**EXERCISE DIRECTIONS**
Beneath this line are the data; copy exactly the part of them that opens with the line containing "Heavy-chain Leu60→Tyr, old" and closes with the line containing "Q: What does", and only that part.

**RAW DATA**
^^^^^^^^^^^^^^^^

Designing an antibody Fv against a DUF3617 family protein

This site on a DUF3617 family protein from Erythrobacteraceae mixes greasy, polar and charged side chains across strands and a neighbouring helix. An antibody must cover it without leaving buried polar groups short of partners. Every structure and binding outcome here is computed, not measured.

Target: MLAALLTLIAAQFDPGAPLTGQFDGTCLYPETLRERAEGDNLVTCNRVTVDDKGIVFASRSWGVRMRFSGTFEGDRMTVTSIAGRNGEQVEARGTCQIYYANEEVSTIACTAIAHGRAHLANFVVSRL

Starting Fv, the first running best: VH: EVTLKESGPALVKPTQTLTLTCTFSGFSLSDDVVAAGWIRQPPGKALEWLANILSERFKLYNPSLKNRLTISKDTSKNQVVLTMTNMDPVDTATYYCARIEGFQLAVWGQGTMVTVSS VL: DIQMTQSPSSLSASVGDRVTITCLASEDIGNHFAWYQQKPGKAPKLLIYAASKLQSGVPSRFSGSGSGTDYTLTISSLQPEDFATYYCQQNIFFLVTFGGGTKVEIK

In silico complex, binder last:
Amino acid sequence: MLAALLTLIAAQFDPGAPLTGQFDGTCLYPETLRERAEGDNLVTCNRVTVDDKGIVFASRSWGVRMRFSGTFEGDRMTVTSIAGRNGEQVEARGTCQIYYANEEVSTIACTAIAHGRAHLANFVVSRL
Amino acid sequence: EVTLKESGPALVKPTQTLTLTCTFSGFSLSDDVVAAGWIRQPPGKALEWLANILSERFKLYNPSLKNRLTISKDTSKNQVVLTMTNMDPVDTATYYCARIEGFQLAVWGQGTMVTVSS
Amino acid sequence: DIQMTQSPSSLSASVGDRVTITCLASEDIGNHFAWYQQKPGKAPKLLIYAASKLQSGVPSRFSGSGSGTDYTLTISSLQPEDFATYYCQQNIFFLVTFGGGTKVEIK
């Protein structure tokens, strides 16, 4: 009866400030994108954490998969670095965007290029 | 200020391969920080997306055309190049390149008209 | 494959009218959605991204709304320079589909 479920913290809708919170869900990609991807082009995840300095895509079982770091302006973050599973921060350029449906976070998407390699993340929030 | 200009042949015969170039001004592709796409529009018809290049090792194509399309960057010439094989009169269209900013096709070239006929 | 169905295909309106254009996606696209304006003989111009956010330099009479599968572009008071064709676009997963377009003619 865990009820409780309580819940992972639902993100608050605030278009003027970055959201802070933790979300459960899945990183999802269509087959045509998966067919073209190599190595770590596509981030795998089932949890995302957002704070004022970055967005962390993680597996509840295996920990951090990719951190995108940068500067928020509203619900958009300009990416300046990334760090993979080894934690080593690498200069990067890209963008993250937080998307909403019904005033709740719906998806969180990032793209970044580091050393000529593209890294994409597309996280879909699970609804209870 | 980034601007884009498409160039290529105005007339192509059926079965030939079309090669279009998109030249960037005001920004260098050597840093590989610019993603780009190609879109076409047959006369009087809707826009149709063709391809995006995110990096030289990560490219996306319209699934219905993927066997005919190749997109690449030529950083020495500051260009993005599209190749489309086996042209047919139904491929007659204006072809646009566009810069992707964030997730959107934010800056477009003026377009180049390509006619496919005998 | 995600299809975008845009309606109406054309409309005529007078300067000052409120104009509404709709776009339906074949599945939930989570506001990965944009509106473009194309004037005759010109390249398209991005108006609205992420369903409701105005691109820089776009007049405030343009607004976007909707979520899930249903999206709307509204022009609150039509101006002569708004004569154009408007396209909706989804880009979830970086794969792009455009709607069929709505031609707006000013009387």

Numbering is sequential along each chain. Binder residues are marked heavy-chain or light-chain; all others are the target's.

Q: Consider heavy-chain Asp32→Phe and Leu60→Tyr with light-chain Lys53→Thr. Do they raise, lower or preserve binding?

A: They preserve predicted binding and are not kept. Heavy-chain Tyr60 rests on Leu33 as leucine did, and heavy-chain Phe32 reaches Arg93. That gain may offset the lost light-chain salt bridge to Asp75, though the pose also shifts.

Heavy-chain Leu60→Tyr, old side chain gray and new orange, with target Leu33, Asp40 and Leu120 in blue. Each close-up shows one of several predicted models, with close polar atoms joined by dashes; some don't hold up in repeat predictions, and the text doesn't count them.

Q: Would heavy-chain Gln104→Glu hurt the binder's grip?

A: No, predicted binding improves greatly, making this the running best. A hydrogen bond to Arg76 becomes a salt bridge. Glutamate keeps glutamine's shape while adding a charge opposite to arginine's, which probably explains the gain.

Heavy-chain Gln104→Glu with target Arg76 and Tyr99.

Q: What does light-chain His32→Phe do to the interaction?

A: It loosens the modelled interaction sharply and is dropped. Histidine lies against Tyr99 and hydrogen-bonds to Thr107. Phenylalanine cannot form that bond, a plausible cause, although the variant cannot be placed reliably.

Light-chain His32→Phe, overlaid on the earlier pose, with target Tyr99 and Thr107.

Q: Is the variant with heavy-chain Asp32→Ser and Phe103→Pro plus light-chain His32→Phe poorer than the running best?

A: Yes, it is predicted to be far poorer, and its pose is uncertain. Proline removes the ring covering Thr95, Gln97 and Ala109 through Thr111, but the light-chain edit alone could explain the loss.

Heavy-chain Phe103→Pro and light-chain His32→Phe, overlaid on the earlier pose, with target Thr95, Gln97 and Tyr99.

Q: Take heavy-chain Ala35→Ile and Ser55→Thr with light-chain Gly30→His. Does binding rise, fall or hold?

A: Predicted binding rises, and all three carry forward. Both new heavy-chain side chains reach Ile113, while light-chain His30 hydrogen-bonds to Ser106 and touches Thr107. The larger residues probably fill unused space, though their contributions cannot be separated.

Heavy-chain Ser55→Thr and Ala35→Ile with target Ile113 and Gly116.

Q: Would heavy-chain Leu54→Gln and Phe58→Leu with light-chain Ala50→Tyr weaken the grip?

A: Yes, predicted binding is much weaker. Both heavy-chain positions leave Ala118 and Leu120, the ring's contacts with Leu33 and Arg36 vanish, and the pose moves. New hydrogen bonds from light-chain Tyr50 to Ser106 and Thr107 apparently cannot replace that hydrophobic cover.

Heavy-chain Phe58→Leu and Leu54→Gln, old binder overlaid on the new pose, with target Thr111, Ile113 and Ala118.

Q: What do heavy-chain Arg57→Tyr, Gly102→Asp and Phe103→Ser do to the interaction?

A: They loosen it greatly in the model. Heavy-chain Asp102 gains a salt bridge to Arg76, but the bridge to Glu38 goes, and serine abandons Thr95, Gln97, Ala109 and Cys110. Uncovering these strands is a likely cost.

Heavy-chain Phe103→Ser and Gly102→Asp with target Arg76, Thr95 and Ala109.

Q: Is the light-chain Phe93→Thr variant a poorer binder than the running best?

^^^^^^^^^^^^^^^^

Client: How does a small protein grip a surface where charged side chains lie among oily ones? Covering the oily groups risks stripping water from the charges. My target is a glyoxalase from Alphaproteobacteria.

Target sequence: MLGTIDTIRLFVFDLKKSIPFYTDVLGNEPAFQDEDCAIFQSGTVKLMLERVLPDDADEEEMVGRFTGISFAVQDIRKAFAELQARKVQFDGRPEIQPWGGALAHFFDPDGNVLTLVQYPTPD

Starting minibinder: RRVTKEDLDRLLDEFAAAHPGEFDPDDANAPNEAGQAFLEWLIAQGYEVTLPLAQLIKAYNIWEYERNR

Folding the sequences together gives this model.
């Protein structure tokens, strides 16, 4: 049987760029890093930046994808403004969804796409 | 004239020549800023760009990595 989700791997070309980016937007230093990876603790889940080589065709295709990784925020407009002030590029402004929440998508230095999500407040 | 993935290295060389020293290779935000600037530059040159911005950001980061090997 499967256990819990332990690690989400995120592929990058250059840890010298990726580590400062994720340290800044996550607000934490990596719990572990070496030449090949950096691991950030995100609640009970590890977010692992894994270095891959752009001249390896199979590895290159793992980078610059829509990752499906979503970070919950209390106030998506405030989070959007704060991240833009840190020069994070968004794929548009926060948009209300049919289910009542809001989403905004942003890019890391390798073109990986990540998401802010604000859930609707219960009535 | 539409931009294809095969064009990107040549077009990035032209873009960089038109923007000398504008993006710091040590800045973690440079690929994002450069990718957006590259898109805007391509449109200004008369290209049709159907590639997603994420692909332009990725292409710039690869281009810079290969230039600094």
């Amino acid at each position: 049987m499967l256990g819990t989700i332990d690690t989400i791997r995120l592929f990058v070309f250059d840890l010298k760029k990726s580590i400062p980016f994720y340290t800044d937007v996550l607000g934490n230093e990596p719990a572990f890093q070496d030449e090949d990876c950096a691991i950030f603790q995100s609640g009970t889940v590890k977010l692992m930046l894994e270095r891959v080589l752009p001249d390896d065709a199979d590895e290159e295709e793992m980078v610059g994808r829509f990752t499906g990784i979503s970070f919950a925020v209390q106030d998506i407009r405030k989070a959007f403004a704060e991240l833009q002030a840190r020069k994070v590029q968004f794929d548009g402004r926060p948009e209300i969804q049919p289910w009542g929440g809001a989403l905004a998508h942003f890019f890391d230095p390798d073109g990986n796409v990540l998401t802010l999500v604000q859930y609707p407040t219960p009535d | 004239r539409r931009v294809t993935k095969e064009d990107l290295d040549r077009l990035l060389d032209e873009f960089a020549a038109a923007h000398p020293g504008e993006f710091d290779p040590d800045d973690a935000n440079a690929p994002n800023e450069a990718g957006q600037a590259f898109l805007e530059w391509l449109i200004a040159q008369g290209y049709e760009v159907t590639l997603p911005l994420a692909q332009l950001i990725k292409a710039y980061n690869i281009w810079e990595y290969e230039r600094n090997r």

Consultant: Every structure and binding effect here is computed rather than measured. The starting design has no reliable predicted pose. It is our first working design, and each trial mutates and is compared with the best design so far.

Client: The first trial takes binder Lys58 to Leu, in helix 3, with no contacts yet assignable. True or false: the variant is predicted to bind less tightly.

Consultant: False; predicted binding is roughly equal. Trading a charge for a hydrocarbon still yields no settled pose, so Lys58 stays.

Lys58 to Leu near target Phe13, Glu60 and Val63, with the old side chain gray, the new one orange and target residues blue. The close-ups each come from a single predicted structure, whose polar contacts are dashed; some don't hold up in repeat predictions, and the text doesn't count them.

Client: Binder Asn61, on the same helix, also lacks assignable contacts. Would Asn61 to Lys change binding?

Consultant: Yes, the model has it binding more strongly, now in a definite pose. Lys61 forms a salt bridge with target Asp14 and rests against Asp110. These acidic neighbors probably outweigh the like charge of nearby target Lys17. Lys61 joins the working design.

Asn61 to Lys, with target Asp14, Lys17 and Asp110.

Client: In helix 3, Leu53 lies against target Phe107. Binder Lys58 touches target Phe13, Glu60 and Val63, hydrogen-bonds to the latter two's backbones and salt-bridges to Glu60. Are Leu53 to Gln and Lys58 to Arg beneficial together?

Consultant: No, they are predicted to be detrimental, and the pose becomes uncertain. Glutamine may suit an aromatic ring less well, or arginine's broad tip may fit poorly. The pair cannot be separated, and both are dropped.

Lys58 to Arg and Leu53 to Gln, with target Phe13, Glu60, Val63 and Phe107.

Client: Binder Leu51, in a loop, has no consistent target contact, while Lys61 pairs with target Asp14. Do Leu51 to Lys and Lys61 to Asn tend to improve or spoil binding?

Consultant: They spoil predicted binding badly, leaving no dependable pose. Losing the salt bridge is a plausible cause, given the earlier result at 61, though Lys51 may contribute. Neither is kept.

^^^^^^^^^^^^^^^^

**FINISHED EXERCISE**
Heavy-chain Leu60→Tyr, old side chain gray and new orange, with target Leu33, Asp40 and Leu120 in blue. Each close-up shows one of several predicted models, with close polar atoms joined by dashes; some don't hold up in repeat predictions, and the text doesn't count them.

Q: Would heavy-chain Gln104→Glu hurt the binder's grip?

A: No, predicted binding improves greatly, making this the running best. A hydrogen bond to Arg76 becomes a salt bridge. Glutamate keeps glutamine's shape while adding a charge opposite to arginine's, which probably explains the gain.

Heavy-chain Gln104→Glu with target Arg76 and Tyr99.

Q: What does light-chain His32→Phe do to the interaction?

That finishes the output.